Aku baik- baik saja, secara fisik aku sama seperti anak lainnya. Aku pun tidak pernah merasa berbeda. Tapi orang- orang disekitarku tidak setuju. Aku aneh, begitu kata mereka.
Aku memang memiliki duniaku sendiri. Aku lebih memilih menyendiri, menghabiskan waktu berjam- jam hanya dengan dunia fantasiku. Dunia yang tidak bisa aku bagikan kepada siapa pun.
Mungkin jika bisa memilih, aku pun pasti tidak ingin begini. Pasti menyenangkan bisa bermain dengan teman sebaya dan memperebutkan mainan kesayangan. Tidak merasa terasingkan dan merasa dikhususkan seperti ini.
Iya, kata orang aku berbeda.
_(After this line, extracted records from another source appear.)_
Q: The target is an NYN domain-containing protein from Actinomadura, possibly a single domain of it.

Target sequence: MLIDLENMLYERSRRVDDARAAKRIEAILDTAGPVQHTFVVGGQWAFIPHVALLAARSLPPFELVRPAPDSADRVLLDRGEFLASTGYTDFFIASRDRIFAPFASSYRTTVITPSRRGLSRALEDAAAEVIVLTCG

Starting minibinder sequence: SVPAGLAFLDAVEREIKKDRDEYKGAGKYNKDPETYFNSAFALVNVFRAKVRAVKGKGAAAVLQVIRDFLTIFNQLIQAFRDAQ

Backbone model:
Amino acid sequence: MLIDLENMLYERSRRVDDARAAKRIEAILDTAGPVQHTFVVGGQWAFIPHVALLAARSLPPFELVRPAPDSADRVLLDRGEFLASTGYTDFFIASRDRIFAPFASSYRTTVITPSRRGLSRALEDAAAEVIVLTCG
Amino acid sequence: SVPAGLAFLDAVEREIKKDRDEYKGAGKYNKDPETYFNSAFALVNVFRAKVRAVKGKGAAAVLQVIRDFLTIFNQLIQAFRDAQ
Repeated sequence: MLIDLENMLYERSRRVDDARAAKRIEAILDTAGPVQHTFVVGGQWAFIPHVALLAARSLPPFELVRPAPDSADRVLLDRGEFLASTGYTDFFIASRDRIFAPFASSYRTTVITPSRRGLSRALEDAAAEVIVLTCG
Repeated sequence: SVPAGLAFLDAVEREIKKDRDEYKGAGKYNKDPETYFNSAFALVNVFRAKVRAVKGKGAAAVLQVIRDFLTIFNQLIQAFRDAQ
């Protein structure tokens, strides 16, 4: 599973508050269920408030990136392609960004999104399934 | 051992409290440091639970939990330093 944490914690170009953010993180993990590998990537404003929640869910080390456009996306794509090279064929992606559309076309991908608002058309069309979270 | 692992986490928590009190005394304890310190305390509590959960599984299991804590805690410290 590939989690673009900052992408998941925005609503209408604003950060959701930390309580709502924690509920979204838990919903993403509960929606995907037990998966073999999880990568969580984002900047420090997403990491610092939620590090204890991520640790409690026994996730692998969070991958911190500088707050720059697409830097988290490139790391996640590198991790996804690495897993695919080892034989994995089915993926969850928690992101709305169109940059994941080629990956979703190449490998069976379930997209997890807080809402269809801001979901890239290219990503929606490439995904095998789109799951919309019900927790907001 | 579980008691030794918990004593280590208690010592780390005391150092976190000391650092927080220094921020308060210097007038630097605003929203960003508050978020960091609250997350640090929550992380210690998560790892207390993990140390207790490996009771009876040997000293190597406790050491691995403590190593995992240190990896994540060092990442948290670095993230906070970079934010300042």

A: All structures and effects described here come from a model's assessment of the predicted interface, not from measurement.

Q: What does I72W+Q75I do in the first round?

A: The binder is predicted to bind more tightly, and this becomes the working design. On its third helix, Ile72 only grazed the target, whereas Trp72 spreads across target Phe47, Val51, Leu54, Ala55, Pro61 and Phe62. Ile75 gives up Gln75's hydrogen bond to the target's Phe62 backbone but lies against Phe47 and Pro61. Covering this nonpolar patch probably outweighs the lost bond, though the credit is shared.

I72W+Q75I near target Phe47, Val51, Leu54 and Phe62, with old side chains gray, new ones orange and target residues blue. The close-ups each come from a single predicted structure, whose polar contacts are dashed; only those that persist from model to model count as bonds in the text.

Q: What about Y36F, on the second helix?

Memang aku akui, ada yang aneh pada diriku. Sejak duduk di bangku playgroup hingga sekolah menengah atas ini aku selalu didampingi ibu di dalam kelas. Iya, ibuku duduk berdampingan denganku di dalam kelas mengikuti pelajaran dari pagi hingga bel pulang berbunyi. Setiap hari.
Aku memang kurang bisa berkonsentrasi, emosional, dan tidak peduli lingkungan. Tapi aku heran pada mereka yang mengatakan bahwa aku tidak mengerti apa- apa. Mereka kira aku buta dan tuli? Salah. Sebenarnya aku paham dengan apa yang aku lihat dan dengar. Namun aku memang lebih memilih diam.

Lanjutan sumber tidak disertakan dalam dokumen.